Data shown START
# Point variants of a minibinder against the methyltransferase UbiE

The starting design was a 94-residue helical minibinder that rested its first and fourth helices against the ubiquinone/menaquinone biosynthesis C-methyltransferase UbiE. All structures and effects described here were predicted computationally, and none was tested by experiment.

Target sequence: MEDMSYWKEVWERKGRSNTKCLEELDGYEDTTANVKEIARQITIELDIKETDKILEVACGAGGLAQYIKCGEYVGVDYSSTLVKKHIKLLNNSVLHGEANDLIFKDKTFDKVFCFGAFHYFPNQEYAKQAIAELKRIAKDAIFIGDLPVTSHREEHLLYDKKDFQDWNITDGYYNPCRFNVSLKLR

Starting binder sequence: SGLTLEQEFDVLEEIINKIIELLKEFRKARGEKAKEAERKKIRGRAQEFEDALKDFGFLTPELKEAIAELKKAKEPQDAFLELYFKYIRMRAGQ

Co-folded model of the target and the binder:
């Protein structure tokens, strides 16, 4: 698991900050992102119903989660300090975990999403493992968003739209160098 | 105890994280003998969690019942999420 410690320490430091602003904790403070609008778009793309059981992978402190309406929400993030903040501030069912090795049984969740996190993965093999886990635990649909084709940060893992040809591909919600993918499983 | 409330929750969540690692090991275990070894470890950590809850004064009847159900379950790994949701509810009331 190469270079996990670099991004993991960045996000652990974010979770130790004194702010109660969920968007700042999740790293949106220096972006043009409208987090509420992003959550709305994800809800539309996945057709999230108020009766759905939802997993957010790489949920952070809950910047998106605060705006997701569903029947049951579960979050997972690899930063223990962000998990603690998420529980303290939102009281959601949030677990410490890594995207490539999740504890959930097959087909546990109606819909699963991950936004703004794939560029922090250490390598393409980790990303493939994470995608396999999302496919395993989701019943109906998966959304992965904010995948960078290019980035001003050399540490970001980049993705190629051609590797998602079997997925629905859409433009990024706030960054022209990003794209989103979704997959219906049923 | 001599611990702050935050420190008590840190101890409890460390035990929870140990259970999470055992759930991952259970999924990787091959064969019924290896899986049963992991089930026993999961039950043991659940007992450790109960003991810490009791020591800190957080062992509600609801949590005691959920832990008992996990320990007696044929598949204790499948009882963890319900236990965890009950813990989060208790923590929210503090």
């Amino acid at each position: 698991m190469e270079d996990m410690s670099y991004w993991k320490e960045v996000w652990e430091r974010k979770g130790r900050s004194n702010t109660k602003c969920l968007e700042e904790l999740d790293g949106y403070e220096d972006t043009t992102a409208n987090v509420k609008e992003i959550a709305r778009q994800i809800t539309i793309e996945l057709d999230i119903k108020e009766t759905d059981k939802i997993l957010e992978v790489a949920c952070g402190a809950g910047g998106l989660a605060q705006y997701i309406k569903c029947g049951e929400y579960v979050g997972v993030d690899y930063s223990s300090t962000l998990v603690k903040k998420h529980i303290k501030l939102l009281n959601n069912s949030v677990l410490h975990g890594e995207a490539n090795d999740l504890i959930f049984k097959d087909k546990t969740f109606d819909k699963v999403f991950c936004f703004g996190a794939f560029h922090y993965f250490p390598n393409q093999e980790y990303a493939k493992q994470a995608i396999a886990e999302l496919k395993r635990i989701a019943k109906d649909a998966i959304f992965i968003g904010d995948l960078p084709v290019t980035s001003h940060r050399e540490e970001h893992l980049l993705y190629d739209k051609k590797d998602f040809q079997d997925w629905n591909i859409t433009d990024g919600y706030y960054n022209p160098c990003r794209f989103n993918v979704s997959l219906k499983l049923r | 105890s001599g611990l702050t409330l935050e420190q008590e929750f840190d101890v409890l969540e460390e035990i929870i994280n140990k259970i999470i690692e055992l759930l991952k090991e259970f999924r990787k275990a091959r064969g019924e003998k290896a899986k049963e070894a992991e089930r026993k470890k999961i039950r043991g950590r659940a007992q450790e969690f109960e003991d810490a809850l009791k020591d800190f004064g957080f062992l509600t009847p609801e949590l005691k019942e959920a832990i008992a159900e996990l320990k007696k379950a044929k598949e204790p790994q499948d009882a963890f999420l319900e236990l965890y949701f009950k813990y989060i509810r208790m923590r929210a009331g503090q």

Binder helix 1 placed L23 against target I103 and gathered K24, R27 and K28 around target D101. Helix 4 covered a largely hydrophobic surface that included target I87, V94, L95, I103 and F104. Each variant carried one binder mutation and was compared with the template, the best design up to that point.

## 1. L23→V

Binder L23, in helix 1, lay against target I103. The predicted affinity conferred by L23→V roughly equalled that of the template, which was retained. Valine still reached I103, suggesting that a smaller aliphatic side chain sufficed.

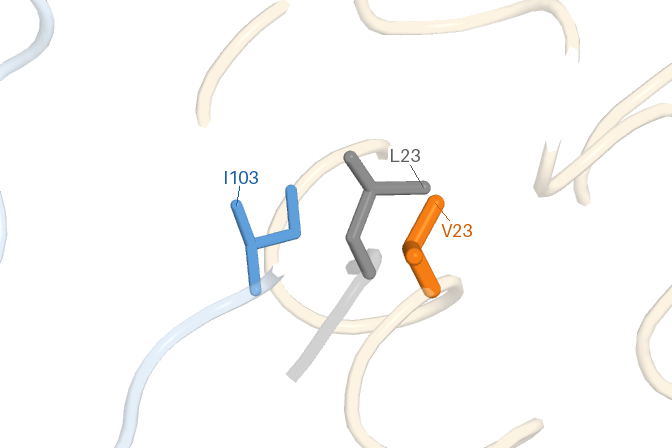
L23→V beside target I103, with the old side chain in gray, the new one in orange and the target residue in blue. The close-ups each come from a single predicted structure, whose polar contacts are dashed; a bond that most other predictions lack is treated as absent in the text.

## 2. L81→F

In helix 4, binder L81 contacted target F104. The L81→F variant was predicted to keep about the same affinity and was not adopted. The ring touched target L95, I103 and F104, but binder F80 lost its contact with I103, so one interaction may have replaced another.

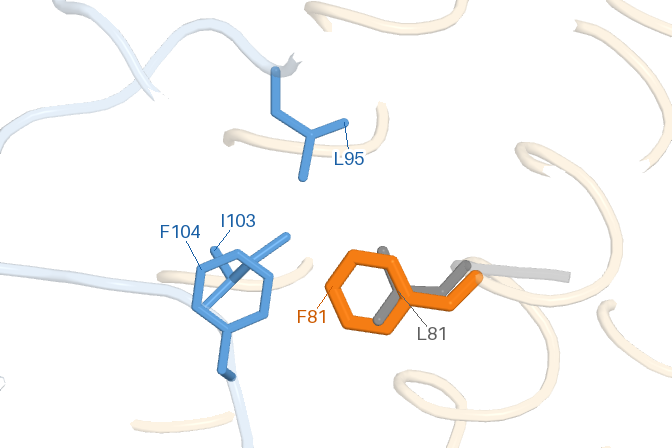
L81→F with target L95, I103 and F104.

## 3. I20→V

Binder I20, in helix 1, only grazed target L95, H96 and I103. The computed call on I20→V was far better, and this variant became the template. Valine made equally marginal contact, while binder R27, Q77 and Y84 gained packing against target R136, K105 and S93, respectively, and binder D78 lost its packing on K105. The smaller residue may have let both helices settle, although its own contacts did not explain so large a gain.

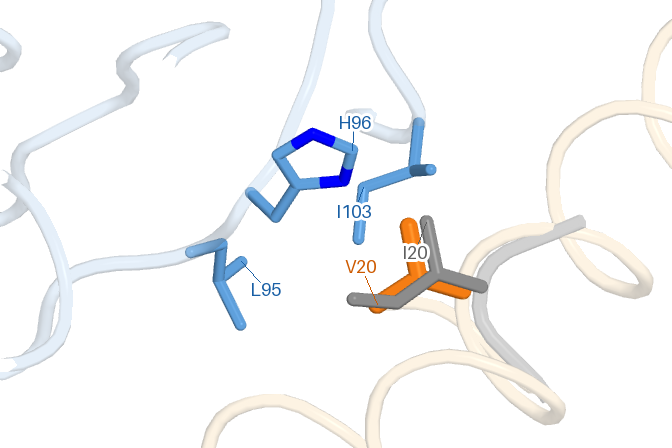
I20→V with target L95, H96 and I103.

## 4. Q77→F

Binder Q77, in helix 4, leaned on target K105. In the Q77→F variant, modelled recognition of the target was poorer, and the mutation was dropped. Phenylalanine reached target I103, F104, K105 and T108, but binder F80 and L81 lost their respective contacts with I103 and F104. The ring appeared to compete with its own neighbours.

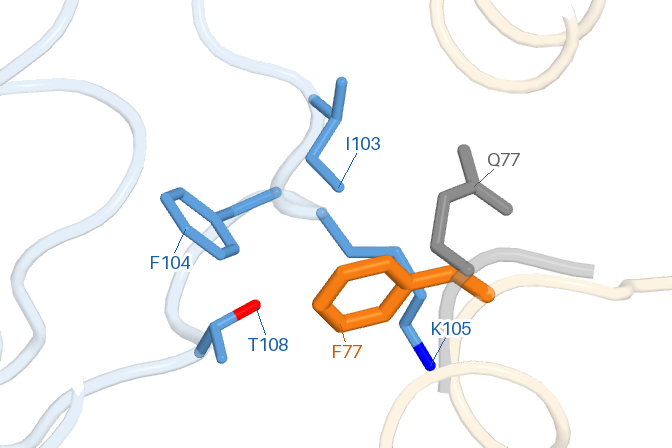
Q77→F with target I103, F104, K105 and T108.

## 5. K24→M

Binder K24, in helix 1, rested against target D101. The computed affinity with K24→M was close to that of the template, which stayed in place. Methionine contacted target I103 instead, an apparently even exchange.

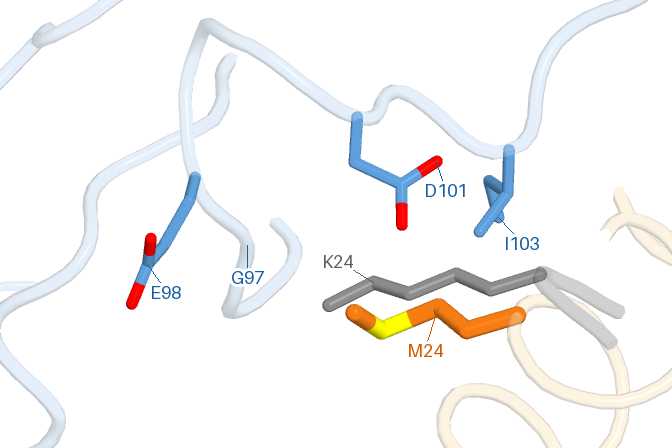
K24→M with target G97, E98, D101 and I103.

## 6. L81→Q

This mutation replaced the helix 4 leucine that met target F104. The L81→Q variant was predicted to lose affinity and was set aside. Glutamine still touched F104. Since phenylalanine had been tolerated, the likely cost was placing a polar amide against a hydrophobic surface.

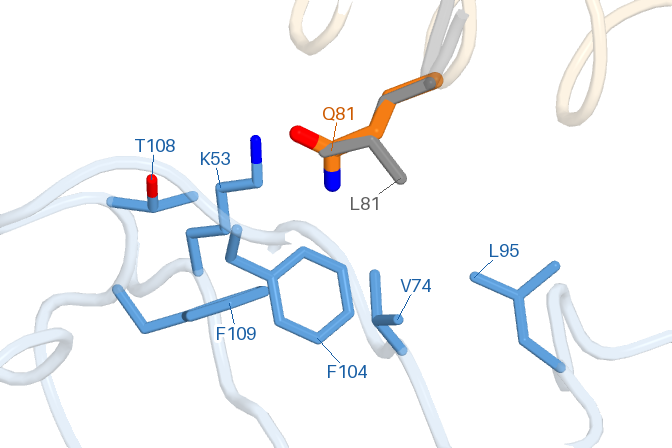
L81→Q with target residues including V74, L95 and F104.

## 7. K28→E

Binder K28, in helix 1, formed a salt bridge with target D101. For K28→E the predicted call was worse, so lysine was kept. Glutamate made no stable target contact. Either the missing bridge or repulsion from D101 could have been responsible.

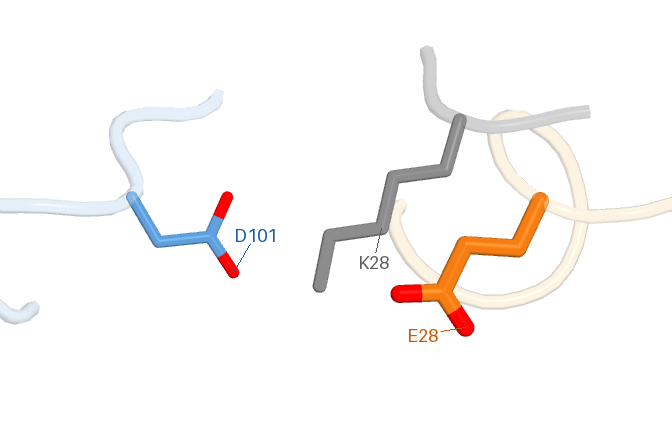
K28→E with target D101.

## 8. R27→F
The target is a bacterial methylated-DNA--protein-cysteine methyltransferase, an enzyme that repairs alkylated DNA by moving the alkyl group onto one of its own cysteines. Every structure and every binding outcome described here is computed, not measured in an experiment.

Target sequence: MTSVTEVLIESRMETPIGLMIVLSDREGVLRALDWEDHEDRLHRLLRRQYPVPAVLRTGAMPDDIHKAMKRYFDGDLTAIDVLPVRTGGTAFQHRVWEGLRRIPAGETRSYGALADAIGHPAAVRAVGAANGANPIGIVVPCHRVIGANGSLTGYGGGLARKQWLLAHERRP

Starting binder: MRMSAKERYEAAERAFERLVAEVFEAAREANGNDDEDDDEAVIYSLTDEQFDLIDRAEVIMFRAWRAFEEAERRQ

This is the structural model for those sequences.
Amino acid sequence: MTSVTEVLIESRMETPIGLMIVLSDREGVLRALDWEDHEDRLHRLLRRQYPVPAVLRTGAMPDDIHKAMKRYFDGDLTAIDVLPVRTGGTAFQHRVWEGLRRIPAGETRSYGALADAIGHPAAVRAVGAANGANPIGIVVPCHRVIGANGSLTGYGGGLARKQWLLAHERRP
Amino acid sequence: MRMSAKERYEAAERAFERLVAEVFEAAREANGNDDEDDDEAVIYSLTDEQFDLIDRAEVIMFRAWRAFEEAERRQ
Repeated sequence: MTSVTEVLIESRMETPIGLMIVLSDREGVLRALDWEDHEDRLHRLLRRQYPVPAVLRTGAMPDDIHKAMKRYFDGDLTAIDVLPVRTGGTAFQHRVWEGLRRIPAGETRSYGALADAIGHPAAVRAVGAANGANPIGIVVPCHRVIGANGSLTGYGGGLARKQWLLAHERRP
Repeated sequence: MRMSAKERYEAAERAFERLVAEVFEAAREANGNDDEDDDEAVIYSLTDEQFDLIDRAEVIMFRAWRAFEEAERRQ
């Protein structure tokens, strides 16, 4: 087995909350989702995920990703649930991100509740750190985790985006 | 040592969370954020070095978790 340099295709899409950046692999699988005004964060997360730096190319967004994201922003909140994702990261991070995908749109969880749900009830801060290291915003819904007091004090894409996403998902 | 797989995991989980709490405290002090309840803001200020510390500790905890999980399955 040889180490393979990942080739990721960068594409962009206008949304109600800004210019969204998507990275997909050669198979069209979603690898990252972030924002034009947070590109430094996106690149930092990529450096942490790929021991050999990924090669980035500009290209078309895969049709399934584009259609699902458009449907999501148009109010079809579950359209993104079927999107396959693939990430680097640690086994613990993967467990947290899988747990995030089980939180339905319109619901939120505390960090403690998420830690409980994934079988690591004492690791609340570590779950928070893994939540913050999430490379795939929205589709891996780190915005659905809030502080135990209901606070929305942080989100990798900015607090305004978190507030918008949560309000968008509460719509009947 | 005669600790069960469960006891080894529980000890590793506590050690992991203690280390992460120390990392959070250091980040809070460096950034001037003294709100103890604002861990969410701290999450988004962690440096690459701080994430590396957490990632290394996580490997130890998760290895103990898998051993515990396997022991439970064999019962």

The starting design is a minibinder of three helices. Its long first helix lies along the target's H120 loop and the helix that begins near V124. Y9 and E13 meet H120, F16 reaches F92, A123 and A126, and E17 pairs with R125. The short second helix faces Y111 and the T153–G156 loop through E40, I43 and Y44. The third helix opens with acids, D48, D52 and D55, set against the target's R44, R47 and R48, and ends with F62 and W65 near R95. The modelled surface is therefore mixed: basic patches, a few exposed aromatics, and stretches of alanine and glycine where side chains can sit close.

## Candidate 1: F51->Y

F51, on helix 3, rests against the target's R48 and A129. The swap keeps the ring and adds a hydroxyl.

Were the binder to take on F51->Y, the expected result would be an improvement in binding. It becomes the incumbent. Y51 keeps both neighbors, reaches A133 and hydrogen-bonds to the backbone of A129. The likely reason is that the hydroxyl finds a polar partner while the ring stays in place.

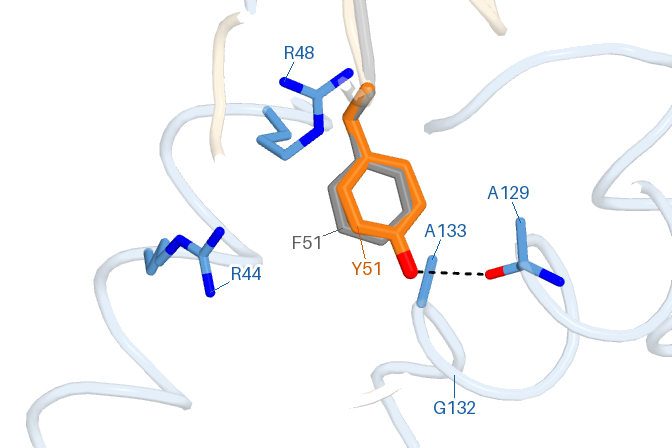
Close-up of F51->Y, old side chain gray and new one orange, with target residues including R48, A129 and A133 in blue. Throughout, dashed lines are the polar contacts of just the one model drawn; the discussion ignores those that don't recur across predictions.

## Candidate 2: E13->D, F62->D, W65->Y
Data shown END
## [Task to complete]
Copy each line above where "rested" appears.

## [Written solution]
The starting design was a 94-residue helical minibinder that rested its first and fourth helices against the ubiquinone/menaquinone biosynthesis C-methyltransferase UbiE. All structures and effects described here were predicted computationally, and none was tested by experiment.
Binder K24, in helix 1, rested against target D101. The computed affinity with K24→M was close to that of the template, which stayed in place. Methionine contacted target I103 instead, an apparently even exchange.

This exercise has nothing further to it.